Extracted records
-------

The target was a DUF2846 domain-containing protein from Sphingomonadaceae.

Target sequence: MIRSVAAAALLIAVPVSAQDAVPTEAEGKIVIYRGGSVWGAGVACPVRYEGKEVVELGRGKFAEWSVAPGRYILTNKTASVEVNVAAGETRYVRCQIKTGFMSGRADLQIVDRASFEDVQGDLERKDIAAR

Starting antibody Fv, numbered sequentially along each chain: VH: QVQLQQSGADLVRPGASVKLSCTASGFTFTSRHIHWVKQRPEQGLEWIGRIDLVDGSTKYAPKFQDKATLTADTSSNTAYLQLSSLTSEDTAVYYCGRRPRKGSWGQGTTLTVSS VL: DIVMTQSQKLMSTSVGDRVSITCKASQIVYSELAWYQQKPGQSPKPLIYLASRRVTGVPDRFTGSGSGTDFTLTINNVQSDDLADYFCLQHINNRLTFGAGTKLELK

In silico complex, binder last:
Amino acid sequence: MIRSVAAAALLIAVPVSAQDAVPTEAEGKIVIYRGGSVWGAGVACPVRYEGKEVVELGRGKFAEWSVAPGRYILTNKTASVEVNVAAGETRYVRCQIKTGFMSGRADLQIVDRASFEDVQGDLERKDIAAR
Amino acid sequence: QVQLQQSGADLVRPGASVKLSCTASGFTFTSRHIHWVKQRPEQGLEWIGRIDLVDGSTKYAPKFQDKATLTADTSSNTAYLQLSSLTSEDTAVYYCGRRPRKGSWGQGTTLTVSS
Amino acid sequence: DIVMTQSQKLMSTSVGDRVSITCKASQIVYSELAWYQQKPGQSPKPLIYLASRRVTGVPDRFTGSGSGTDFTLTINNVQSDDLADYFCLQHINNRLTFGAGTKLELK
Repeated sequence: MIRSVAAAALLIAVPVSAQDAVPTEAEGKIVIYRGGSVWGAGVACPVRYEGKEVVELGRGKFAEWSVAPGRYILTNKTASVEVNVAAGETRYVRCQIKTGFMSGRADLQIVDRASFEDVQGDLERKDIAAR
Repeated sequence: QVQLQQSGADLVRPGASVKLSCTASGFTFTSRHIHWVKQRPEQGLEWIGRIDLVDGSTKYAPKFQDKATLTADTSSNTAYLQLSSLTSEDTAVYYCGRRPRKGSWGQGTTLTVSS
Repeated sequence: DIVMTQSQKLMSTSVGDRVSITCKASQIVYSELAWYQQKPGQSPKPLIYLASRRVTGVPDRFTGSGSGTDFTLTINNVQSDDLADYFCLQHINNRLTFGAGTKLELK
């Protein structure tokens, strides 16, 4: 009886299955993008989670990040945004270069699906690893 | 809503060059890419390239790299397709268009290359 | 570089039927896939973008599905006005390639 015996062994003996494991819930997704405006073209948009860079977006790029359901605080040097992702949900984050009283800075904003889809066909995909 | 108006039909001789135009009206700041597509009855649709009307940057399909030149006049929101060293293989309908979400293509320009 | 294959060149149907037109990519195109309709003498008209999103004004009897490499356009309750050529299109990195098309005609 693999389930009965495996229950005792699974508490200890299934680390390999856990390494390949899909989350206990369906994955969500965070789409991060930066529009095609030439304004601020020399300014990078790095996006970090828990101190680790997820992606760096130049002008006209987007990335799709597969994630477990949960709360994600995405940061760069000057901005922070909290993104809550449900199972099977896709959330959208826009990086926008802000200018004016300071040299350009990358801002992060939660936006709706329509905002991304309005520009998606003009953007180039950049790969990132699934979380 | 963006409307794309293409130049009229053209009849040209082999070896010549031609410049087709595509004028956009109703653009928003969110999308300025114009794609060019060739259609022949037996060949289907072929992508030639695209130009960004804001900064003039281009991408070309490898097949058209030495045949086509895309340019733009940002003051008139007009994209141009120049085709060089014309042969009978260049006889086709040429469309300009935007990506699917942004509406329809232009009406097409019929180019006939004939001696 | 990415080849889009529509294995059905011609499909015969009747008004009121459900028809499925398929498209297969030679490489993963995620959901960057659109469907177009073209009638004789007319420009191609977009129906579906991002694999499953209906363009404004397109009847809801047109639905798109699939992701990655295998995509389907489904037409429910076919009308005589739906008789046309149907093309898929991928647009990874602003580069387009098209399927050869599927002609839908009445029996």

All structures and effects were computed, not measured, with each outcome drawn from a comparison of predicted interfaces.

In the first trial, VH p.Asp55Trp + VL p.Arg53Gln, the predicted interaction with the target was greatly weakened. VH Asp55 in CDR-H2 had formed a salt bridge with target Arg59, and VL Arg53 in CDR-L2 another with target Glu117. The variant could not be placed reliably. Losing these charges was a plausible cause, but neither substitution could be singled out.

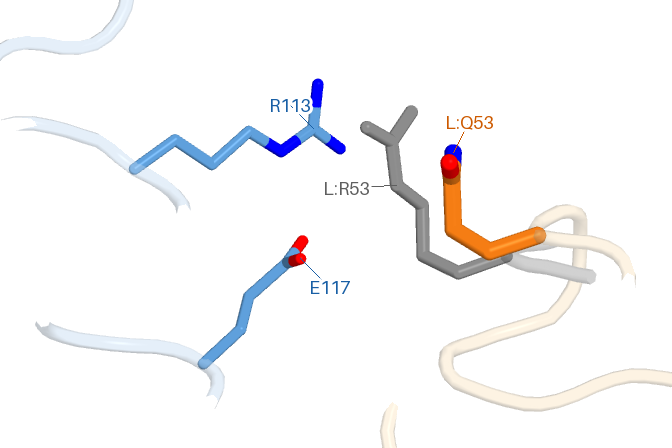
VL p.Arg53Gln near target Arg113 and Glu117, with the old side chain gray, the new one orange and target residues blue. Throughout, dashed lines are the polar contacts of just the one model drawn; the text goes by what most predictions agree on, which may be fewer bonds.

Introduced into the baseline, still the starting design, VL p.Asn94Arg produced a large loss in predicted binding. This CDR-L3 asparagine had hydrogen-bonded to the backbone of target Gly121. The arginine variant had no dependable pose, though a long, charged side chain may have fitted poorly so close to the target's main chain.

-------

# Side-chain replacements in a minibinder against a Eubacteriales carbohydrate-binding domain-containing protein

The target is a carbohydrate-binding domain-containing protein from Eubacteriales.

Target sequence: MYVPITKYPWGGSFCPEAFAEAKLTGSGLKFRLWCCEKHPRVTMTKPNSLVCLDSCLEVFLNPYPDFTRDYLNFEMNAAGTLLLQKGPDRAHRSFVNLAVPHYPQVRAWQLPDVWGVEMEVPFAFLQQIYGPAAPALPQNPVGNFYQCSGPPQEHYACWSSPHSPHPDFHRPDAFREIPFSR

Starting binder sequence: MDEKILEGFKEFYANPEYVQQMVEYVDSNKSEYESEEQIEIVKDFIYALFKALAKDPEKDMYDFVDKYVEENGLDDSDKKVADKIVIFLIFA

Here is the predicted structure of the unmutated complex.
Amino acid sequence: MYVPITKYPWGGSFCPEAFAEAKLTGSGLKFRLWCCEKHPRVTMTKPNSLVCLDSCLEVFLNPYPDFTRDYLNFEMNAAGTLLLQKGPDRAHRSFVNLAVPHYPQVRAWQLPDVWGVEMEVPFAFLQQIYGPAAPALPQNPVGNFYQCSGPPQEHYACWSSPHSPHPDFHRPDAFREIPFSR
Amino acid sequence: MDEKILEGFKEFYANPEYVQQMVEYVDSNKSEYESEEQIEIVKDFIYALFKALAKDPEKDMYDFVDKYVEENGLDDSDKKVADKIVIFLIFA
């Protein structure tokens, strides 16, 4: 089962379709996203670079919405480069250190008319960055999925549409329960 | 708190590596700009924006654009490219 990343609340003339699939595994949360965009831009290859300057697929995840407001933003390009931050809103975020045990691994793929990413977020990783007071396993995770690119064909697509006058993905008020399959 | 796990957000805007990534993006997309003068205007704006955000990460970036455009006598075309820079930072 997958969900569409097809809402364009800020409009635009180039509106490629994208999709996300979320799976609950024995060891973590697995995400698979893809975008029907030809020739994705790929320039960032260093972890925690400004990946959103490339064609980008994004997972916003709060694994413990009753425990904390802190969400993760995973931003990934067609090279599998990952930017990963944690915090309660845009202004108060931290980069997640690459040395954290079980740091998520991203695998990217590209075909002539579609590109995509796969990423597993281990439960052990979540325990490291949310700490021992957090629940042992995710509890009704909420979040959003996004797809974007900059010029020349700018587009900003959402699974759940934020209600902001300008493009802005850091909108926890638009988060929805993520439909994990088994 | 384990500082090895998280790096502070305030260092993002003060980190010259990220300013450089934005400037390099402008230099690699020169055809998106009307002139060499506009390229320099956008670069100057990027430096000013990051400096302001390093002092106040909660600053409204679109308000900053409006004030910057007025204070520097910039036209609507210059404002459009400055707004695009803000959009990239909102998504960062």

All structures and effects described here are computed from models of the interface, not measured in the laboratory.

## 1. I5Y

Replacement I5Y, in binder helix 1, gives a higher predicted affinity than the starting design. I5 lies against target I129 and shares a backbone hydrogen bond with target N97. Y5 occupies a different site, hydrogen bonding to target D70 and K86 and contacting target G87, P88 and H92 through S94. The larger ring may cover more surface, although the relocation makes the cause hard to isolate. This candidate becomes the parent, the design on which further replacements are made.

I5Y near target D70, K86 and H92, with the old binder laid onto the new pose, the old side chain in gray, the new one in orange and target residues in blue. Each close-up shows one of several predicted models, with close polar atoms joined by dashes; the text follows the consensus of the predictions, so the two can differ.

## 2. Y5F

-------

• WHAT YOU HAVE TO DO:
Of the entries above, repeat exactly the lines between the line with "# Side-chain replacements" and the line with "The target is", inclusive, and no others.

• TASK RESPONSE:
# Side-chain replacements in a minibinder against a Eubacteriales carbohydrate-binding domain-containing protein

The target is a carbohydrate-binding domain-containing protein from Eubacteriales.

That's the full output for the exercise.